• **Try it**: Whenever a line below holds the word "backbone", count it; then give the total and nothing else.
_ _ _ _
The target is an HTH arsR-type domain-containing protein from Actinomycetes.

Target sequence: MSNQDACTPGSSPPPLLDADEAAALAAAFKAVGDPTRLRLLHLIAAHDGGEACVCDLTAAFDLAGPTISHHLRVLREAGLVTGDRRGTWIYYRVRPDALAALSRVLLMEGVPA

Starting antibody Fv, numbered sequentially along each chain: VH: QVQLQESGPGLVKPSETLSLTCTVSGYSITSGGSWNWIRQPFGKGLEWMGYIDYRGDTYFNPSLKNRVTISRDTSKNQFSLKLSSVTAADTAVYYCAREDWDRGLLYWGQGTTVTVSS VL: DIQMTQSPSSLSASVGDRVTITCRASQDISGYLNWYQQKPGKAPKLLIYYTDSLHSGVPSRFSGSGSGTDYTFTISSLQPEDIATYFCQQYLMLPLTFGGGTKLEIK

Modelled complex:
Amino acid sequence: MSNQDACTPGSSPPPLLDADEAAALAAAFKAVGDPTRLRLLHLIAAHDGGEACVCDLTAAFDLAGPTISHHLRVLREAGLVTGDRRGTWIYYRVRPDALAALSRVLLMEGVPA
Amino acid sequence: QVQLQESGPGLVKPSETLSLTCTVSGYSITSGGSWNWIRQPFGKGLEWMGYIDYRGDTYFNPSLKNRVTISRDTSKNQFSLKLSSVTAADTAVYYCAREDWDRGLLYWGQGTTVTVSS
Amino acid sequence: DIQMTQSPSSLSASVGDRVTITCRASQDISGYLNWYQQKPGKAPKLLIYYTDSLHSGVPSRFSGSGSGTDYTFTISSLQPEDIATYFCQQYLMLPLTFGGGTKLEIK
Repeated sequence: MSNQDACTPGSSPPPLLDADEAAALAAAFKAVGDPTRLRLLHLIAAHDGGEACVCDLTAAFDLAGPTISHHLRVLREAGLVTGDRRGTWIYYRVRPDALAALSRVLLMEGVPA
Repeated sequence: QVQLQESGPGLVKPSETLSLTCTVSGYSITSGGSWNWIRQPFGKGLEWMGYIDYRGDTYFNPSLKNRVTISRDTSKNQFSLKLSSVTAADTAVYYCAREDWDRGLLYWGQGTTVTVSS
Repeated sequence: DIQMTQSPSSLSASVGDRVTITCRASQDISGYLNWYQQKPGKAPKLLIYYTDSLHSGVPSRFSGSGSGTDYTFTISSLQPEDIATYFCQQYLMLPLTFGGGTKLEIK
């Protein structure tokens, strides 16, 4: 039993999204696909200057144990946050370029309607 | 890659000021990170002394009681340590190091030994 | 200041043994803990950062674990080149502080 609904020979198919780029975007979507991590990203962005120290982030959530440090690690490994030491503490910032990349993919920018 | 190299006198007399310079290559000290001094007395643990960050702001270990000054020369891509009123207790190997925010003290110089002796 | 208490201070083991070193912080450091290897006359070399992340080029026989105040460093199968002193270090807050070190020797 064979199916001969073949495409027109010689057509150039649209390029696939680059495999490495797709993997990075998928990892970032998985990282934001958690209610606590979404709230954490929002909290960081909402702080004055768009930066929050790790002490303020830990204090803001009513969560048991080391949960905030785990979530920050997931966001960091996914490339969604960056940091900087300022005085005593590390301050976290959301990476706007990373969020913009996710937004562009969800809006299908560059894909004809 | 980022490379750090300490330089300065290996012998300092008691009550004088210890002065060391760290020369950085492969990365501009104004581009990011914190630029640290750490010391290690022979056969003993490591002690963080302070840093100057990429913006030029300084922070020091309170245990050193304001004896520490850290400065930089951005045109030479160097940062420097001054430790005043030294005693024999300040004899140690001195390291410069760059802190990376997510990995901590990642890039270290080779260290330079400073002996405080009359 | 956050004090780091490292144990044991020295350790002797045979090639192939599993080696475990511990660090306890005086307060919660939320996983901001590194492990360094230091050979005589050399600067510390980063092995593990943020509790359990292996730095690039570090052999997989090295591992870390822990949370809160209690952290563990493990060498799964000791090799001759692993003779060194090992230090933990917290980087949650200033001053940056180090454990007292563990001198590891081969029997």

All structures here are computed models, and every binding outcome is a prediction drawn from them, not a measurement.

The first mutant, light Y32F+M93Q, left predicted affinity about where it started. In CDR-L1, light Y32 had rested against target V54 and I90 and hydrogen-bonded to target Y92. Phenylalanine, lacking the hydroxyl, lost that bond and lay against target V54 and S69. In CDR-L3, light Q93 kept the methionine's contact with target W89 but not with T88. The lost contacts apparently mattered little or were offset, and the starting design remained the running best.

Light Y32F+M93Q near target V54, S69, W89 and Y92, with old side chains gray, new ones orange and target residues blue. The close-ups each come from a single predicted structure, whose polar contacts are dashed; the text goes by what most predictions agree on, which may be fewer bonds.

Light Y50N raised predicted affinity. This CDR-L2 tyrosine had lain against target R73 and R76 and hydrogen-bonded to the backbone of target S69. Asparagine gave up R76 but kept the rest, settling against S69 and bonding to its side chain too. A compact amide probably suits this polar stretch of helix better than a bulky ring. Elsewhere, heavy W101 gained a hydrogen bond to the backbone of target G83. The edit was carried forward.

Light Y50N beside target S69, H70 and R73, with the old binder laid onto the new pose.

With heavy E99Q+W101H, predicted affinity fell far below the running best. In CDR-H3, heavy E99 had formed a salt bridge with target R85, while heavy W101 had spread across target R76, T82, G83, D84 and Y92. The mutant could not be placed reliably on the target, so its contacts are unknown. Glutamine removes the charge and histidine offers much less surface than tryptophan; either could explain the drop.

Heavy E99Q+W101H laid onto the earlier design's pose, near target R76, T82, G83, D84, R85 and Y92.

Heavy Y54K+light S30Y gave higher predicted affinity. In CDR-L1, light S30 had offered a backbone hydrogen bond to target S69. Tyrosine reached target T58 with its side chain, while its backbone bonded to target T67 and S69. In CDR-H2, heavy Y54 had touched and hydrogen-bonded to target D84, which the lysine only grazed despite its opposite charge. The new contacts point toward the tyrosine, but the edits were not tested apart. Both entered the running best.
_ _ _ _
• **Expected output**: 2